Hi. This is a message from the Evangelical Childfree Movement pre-complaining about any subsequent posts by evangelical vegans. Switching to veganism is only a band-aid solution. It doesn’t solve the problem that we have too many humans on the planet. Climate change is essentially a population problem. Even if all humans become vegans we don’t solve the climate problem.
Now I realise that many countries in Europe and the Americas are trying to solve the population problem by helping COVID to spread, while others are trying to reduce the birth rate by implementing lockdowns that stop new potential breeders from meeting other new potential breeders, but it’s not enough. Aside from a few countries that were already experiencing declining populations pre-COVID (notably Japan), populations continue to increase in spite of COVID. We need to immediately stop all tax-breaks and government subsidies for breeders.
OK. I’ll turn off the hyperbole now.
As others have said, all band-aid solutions can be useful, since they buy time, but that’s only useful if we’re using the extra time to implement long-term solutions. Reducing cow’s methane production can be useful, though I totally agree that the funding source for this particular research means we should be demanding some independent confirmation. Reducing meat consumption per capita can be useful, but we don’t solve the problem until we manage to reduce the number of capits. And I really hope we can do that by making people seriously think about whether they should be having children rather than by the violence that is likely to happen as food, shelter and medical care become constrained.
In 1980s Australia, as the population was in the regions of 20M, environmentalists were trying to estimate sustainable populations level for Australia, and were coming up with numbers in the 6M to 15M range. (Very wide range - the science was and still is difficult.) The models allowed for things like the frequency of “droughts and flooding rains” and the bulk of the land mass having soil so poor that it couldn’t sustain modern scale agriculture.
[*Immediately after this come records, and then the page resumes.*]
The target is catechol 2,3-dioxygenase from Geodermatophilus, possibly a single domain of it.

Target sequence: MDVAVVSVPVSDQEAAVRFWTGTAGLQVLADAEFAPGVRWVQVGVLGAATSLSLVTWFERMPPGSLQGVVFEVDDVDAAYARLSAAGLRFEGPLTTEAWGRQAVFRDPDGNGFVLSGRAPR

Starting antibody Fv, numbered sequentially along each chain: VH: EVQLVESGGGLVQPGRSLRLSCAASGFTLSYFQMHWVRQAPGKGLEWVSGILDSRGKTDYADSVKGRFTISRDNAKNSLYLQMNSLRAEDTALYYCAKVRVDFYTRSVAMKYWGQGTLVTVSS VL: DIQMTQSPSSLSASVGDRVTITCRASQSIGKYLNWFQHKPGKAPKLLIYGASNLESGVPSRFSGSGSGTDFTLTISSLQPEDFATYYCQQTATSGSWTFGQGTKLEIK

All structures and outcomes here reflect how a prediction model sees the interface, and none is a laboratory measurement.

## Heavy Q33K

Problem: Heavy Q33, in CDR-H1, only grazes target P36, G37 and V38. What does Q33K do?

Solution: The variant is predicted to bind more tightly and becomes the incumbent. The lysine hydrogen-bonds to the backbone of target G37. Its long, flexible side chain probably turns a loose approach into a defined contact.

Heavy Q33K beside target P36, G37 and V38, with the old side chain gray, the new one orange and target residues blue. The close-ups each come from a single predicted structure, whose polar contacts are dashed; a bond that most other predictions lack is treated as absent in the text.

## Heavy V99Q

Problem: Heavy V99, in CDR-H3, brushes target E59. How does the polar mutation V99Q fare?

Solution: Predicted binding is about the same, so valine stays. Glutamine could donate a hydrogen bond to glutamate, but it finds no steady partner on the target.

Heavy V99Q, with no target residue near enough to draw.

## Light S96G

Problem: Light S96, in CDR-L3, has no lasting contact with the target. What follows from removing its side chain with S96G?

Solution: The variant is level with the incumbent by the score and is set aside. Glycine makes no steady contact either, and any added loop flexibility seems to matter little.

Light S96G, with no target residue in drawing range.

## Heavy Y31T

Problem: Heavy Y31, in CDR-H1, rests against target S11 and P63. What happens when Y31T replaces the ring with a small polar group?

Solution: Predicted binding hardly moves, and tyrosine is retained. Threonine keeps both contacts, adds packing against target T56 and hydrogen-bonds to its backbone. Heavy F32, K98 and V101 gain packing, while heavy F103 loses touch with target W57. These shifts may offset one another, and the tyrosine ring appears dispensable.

In retrospect, the scary thing is that it assumed continuation of those conditions, so it didn’t allow for effects of climate change.
At a talk by one researcher in this area, who I won’t name since I’m not sure if I’m remembering it right, he suggested the best green charity to donate to was your local family planning association, since the easiest and most cost effective way to delay the climate catastrophe was to reduce the number of unplanned teenage pregnancies. (Based on Australian data. YMMV. And ironically, around the time that the HIV crisis was causing more caution and more condoms, which did reduce unplanned pregnancies.)
The “tax breaks and government subsidies to breeders” perception is a particularly hard nut to crack. The tax breaks and subsidies are obvious. The fact (in Australia, YMMV) that they don’t come anywhere near covering the costs of raising the children isn’t obvious. Cutting those programs inevitably falls hardest on those who are already struggling financially. We need those programs.
Anyway, that’s enough depressing stuff for one post. I’lll stop now.